We need to protect our rape victims on campus, and the Safe Campus Act is the last thing that will do that.

The House Education and Workforce committee recently heard witnesses testify on campus sexual assault. However, not a single one of the witnesses were student survivors with firsthand experience. The big topic was the freshly introduced Safe Campus Act.

The “Safe” Campus Act requires the victim to report the assault to the police, “which would actually make campuses dramatically less safe by preventing colleges from punishing a student for sexual assault unless the victim goes to the cops first,” said Feministing.

Feministing continued, “The bill is in clear conflict with Title IX, the 40-year-old anti-discrimination law that requires schools to act to prevent violence, respond to it after it occurs, and remedy its effects — one of which can be the traumatizing lingering presence of a victim’s attacker on campus.”

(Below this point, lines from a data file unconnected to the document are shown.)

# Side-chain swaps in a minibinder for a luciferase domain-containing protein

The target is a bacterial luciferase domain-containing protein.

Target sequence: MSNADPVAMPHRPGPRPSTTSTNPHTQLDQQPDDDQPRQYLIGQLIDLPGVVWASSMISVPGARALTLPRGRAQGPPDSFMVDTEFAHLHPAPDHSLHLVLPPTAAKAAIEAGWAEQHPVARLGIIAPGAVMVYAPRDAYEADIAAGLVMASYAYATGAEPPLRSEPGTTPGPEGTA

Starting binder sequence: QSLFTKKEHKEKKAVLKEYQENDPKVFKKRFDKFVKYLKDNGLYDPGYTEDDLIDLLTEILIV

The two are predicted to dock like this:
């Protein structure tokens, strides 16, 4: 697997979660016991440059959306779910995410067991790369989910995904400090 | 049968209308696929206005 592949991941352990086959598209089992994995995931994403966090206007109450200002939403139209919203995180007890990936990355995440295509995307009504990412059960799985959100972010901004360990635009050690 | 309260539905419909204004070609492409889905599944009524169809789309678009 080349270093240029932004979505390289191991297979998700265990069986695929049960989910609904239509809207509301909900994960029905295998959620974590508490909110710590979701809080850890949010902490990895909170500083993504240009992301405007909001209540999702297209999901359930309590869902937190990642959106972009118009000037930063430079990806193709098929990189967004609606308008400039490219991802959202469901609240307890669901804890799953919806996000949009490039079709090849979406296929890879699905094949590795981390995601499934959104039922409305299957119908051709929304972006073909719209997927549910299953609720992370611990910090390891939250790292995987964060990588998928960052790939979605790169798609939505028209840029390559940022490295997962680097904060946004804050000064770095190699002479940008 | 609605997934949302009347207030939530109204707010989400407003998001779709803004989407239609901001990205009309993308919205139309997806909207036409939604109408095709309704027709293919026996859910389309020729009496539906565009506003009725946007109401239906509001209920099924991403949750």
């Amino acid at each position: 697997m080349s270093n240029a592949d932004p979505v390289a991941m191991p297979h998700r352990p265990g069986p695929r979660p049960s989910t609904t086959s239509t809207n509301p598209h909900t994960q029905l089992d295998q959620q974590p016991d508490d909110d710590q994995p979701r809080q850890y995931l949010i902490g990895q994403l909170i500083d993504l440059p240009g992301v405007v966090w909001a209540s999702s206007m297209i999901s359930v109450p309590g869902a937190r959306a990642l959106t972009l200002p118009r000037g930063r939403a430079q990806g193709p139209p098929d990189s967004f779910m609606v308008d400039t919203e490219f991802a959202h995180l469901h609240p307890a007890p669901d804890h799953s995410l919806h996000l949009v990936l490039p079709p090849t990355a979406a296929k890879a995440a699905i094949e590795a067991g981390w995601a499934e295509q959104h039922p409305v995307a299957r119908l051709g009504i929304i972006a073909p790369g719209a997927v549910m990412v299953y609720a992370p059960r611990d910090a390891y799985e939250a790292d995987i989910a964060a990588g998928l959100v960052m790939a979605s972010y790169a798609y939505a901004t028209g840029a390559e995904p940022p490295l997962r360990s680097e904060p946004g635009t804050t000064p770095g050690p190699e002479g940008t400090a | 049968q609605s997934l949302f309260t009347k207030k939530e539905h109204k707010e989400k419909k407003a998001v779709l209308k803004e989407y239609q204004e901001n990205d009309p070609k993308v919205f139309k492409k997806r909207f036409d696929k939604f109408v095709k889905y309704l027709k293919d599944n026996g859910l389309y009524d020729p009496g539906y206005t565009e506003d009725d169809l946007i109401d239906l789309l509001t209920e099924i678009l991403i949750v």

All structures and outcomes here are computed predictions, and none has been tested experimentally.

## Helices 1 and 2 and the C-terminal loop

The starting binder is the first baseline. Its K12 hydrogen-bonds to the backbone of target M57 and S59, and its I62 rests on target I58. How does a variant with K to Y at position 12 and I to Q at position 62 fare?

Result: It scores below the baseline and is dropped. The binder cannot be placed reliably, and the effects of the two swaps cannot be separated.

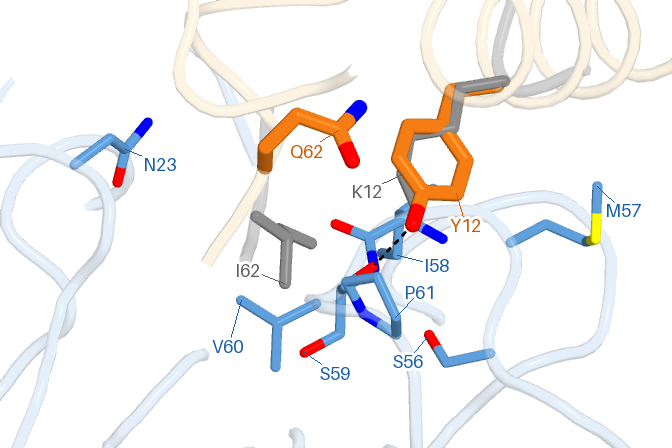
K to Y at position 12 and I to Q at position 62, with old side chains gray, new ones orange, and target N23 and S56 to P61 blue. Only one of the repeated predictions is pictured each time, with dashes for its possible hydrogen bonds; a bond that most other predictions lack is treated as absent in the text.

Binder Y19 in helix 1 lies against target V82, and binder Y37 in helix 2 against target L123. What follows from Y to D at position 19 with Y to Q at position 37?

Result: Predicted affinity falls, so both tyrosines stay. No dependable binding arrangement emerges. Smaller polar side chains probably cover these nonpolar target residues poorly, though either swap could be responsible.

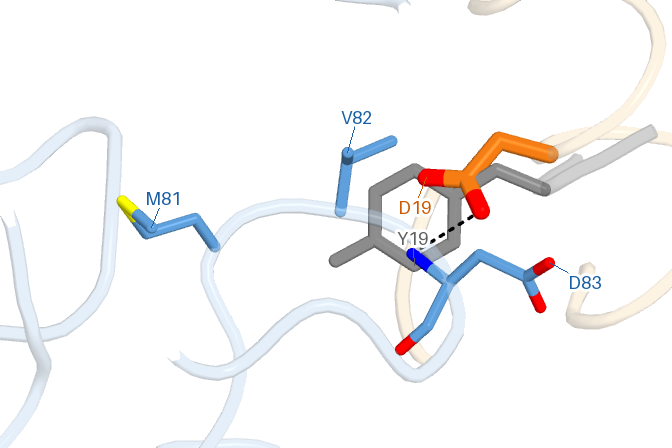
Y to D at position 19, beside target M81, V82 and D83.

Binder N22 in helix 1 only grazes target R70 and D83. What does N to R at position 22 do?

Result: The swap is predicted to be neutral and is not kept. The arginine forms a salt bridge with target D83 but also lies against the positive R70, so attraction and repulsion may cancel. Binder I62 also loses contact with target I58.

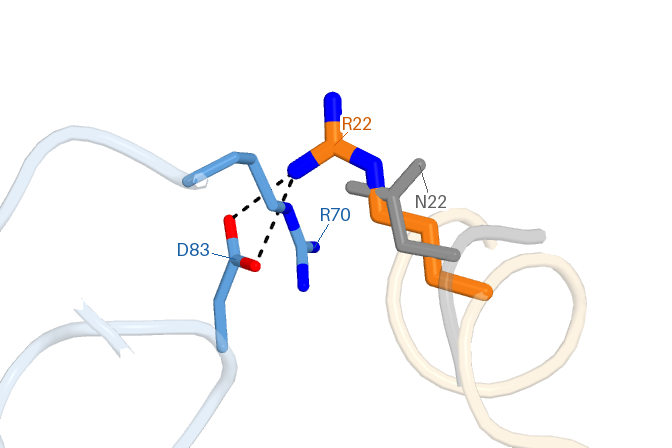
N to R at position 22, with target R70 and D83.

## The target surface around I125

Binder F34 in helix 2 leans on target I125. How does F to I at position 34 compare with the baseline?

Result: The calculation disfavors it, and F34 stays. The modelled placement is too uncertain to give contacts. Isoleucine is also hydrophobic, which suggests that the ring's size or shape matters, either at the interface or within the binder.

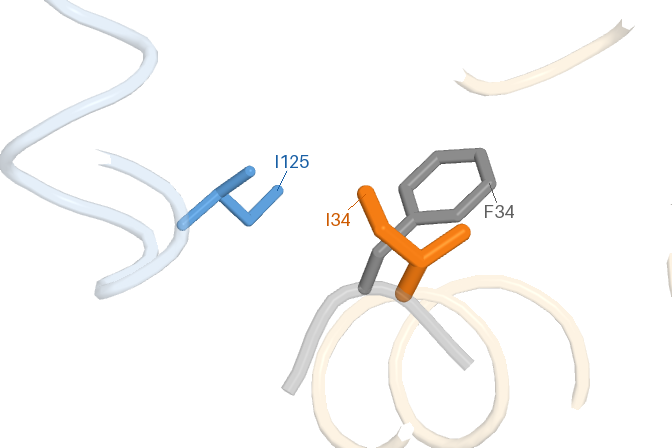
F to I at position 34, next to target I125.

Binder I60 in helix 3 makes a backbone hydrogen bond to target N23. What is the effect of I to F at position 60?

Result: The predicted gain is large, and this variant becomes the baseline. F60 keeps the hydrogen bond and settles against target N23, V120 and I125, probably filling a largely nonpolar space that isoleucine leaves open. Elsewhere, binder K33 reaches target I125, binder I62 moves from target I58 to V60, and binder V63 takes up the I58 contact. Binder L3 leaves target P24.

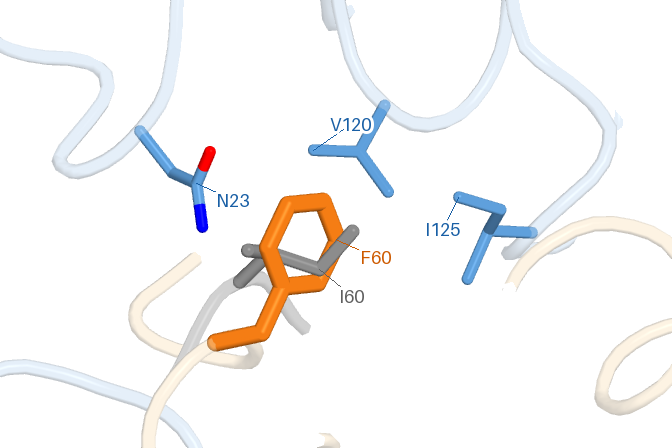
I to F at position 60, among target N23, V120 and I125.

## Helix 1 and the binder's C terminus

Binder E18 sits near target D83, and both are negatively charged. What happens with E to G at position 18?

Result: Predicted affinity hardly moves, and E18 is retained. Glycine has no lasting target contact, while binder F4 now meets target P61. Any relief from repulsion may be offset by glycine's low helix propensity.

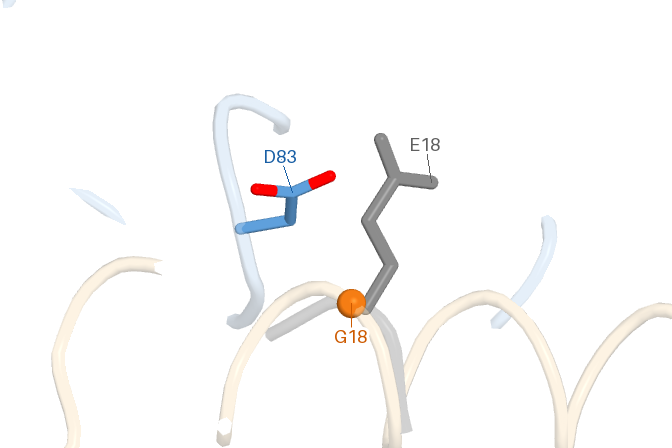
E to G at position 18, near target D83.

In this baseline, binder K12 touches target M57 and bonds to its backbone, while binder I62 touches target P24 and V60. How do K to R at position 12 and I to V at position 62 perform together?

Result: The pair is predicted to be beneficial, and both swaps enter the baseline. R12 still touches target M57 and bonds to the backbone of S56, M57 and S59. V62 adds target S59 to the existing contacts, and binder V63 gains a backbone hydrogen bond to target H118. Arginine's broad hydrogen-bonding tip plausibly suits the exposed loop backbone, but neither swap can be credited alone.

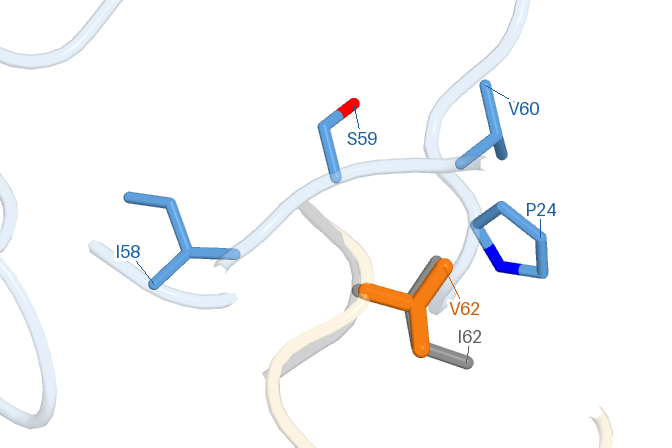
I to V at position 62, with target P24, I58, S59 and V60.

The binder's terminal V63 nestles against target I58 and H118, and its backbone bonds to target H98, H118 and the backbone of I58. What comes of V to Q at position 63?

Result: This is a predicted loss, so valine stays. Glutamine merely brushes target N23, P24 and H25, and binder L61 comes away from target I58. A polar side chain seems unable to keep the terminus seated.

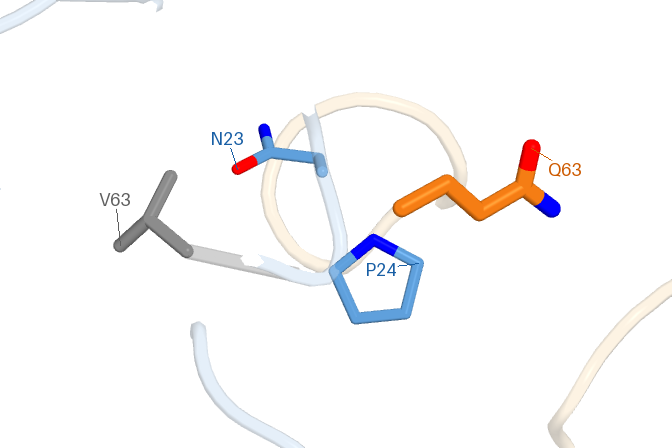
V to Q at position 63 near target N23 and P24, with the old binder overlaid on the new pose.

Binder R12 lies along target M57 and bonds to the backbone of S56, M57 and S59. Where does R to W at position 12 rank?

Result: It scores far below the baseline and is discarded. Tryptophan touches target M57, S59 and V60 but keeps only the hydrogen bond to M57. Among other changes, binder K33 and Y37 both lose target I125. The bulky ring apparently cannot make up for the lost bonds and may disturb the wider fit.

Faculty Against Rape said, “Rape and sexual assault have been under-reported, both on college campuses and in the general population because of the failure of institutions to respect survivors and to hold perpetrators accountable. Making a police report a pre-condition to an investigation and adjudication of rape and sexual assault by campus officials is likely to deter survivors from coming forward.

“Moreover, for survivors who choose to report their rape to the criminal justice system off campus, the process is long and complicated, often interfering with their academic study and leaving them trapped on a campus that their perpetrator attends while the case moves through the criminal justice system.”

Many survivors do no want to report to the police for these very reasons. Some victims are assaulted or abused by friends or former (or current) partners, and they do not want to see their attackers in jail but just removed from the school. Some states still don’t recognize men as victims of rape either, which leaves their cases hopeless in the criminal justice system.

The Safe Campus Act would make it possible to suspend a student who cheats on a test, sells drugs in a dorm, or beats up a classmate but not a student who rapes.

Naturally, survivors are fighting to oppose this bill that will only make the situation worse.

Colleges should provide support for the victim and take actions against the accused while the legal system is processing the assault, resulting in the assailant being expelled from the situation. Even if the victim chooses not to take legal action, the assailant should be removed.

Just think, do we want a college investigating a murder? No. We would want the police to handle it, just like we would want the police investigating a sexual assault. But we shouldn’t require that the victims go to the police first, given the circumstances.

Vote against the Safe Campus Act to support the victims and the survivors of campus sexual assault.